Someday this will be known as scan4 and scan will default to ipv6.... someday. In the meantime, this is what we got. The scan can do a few cool things like exit as soon as it finds an open port:

netstr scan --isup 192.168.1.9
192.168.1.9 is up

If a host does not have open ports it won't print anything at all. It can also strobe ports 1-1024 in order, do a port range or if the default is used, a predefined portlist with a 0 terminator defined in prog.h, regardless the output generally looks the same but the default mode (which will not look for certain ports) is the fastest without adding the --fast option. Here are two examples one that uses a range and one default:

$ time ./netstr scan --port 22-112 192.168.1.9
22    ssh                           
37    time                          

real    0m0.053s
user    0m0.000s
sys     0m0.008s
$ time /netstr scan  192.168.1.9
22    ssh                           
37    time                          
113   auth                          

real    0m0.023s
user    0m0.000s
sys     0m0.008s

Although the timing in this example is small, imagine looping through an entire subnet or going across a continent (which we will get to later...) A single port is also supported:

$ netstr scan  --port 22 192.168.1.9
22    ssh 
Scan Timers

Some hosts don't need a whole lot of time to answer while others do.

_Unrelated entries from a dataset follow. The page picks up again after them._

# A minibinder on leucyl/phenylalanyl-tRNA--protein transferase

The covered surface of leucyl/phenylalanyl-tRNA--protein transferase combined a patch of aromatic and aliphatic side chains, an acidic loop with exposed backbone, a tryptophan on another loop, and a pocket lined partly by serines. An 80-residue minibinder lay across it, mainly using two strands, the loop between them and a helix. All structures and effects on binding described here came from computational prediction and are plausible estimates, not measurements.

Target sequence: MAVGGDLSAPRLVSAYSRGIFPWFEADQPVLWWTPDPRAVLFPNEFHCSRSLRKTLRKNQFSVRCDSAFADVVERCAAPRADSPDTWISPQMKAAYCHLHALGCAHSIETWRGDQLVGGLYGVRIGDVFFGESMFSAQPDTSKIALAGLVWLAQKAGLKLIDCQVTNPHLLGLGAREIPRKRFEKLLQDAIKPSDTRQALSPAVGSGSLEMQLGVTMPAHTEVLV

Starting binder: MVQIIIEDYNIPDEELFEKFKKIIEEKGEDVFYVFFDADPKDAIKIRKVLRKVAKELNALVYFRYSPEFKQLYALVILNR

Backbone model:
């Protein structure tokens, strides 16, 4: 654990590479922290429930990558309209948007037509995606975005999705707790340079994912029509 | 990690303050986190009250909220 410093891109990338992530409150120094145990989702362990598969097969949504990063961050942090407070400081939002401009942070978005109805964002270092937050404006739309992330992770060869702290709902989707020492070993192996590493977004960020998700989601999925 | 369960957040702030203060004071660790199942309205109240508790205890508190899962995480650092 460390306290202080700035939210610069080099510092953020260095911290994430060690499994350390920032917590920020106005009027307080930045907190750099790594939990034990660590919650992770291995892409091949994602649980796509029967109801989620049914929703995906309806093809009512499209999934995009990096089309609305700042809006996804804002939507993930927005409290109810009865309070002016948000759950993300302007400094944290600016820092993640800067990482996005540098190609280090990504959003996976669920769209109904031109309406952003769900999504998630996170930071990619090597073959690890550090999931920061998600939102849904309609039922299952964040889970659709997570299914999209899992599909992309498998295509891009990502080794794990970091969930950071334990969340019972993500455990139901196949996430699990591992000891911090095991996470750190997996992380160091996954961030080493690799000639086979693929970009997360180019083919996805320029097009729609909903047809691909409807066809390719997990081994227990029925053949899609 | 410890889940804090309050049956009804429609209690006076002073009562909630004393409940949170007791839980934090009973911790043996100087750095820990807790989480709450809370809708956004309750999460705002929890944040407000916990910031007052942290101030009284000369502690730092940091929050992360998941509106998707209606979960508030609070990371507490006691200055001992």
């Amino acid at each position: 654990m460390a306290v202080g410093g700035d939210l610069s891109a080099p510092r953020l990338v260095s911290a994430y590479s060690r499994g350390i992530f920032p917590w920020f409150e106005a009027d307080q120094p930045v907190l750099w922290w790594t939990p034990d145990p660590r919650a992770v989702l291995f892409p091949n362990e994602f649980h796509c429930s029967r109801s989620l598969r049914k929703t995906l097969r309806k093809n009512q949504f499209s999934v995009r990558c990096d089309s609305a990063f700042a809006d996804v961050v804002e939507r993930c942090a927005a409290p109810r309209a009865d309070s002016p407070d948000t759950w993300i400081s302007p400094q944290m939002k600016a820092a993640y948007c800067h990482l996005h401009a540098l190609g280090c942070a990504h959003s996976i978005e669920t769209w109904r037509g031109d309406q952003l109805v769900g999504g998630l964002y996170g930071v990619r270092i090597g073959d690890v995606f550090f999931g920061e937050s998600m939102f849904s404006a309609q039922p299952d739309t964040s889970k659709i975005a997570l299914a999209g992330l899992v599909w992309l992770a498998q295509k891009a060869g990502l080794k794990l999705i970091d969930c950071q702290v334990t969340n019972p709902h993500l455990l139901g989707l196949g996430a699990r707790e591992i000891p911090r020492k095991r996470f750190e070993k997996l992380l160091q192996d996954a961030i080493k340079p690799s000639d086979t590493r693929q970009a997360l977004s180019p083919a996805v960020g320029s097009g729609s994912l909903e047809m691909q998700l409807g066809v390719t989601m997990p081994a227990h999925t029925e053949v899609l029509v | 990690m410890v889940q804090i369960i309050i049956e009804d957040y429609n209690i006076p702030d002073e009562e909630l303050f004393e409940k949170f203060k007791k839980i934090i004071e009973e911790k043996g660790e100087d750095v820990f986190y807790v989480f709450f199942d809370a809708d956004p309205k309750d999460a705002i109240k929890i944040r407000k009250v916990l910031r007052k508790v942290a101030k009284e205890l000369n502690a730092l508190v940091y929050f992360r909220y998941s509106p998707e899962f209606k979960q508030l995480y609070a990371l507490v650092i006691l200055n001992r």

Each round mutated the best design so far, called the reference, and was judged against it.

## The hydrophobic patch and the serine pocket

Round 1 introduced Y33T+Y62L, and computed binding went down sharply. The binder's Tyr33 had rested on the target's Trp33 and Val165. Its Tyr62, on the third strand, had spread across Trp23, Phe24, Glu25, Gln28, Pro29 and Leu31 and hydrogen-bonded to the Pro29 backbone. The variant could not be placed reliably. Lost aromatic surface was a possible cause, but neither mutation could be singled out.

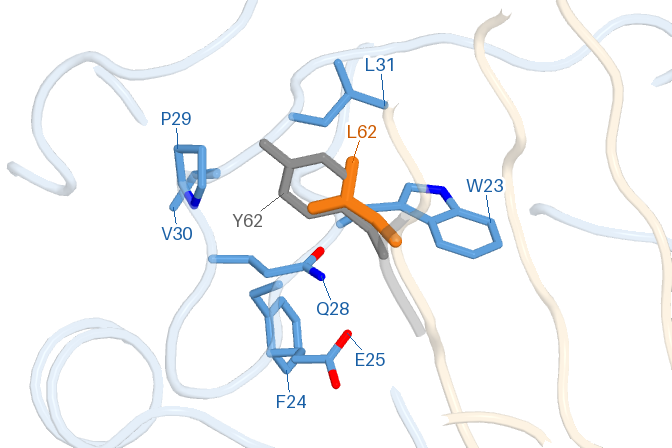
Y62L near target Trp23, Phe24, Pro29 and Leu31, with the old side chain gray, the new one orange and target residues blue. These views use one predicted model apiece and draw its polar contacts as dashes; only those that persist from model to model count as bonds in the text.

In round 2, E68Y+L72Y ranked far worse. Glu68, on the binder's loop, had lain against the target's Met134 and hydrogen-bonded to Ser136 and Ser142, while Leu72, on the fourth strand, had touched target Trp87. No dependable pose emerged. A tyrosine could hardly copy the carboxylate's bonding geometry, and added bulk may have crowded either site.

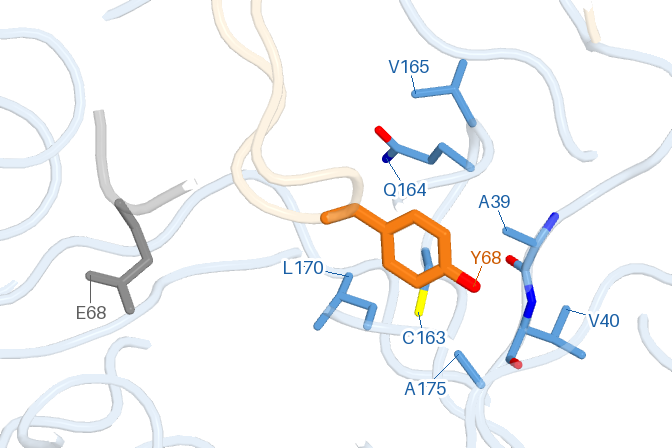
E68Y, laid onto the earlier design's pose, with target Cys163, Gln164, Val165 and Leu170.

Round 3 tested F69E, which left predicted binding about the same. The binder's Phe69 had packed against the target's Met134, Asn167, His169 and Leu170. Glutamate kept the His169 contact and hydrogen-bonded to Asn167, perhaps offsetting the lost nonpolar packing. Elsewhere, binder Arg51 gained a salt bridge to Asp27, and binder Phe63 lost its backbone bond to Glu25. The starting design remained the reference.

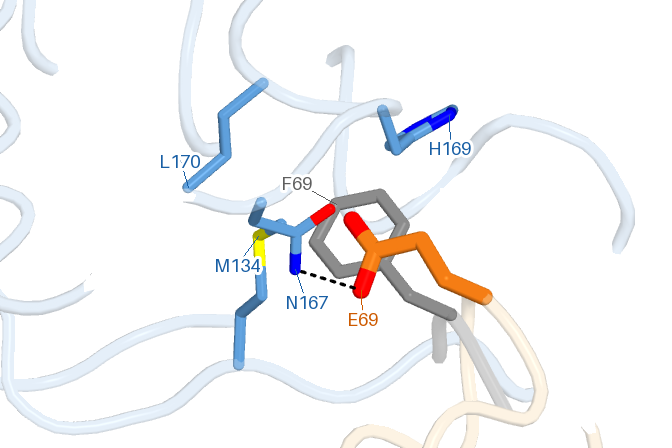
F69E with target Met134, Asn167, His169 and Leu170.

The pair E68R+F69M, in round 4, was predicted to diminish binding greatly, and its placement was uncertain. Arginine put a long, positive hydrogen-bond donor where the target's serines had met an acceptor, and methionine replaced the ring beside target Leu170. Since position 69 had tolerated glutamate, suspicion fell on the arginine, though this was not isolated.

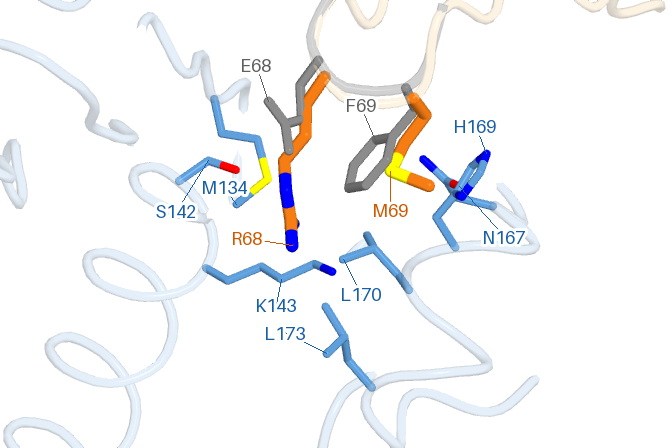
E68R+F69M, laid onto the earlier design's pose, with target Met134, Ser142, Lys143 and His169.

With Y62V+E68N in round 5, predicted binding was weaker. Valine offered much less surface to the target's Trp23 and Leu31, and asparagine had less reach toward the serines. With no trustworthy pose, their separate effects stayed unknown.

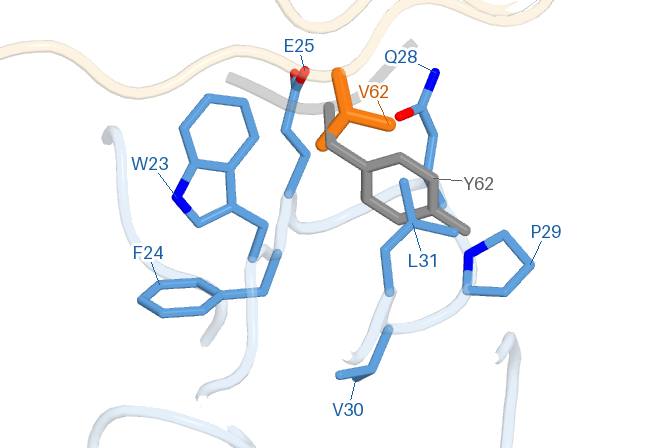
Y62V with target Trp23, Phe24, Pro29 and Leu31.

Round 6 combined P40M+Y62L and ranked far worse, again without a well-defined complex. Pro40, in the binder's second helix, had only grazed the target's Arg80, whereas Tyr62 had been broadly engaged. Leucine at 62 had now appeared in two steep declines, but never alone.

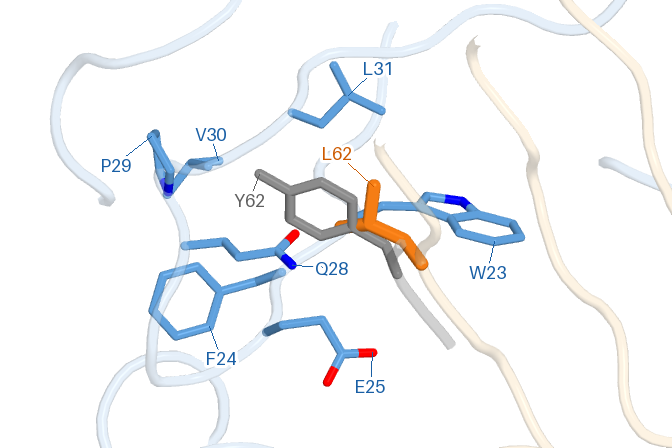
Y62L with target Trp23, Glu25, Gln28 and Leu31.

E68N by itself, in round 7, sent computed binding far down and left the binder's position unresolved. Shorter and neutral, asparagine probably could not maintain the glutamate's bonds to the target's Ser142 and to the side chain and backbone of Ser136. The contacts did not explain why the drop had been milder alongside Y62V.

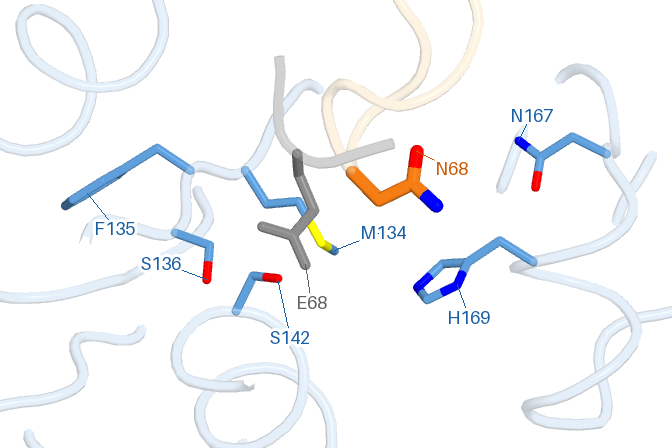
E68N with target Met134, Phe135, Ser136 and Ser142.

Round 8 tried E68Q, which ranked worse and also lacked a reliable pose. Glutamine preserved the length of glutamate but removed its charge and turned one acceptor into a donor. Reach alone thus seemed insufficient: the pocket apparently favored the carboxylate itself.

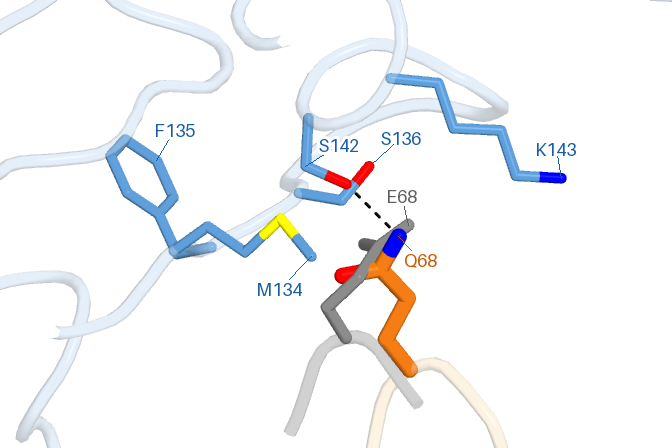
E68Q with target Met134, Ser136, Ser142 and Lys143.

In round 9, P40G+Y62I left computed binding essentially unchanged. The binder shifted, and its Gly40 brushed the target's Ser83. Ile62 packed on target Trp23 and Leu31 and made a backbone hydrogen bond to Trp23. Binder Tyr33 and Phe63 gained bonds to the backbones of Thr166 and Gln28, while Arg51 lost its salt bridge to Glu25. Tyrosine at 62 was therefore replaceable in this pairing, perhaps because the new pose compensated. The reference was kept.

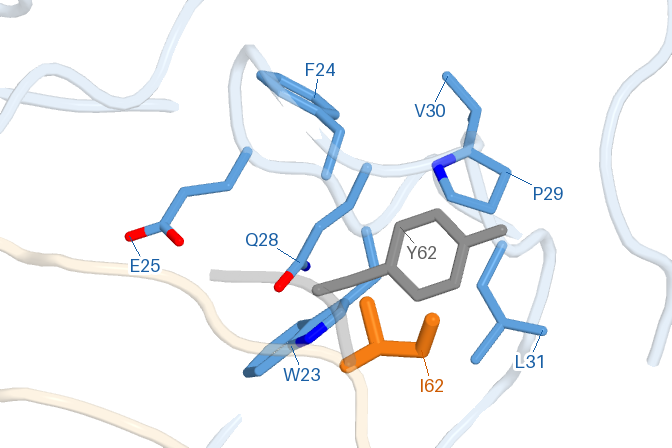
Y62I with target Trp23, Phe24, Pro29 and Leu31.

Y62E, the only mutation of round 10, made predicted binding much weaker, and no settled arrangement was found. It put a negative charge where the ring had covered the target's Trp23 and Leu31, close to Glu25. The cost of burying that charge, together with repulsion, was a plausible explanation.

What I did manage to figure out was once a connection could be established with one port, I could ratchet down the default port connect timeout to about 300,000 usecs or 0.3 seconds if I wanted to. The --fast option does this. Here is an example with -V which prints the start and stop times.

without autoadjust:

$ netstr scan -V westedge.dfcirc.org
Timeout: 0.500000
Scan start: Tue Feb 23 19:48:12 2016
22    ssh                           
80    http                          
Scan end  : Tue Feb 23 19:48:22 2016

with autoadjust:

$ netstr scan -V --fast westedge.dfcirc.org
Timeout: 0.500000
Scan start: Tue Feb 23 19:48:27 2016
22    ssh                           
80    http                          
Scan end  : Tue Feb 23 19:48:33 2016

Roughly a 30% performance boost. Note that this option isn't all that fantastic for LANs and really only helps when one is, well crossing a continent. To the human eye not much of a difference but to the network and computer the speed improvement is a lot.

Summary

This is a lot of stuff. I am actually thinking about writing a full on sepearate guide for this program. The manual page for it is pretty good too and I recommend reading it to try other interesting things. The code is licensed, please DO READ the license if you wish to modify the code or use it somewhere else.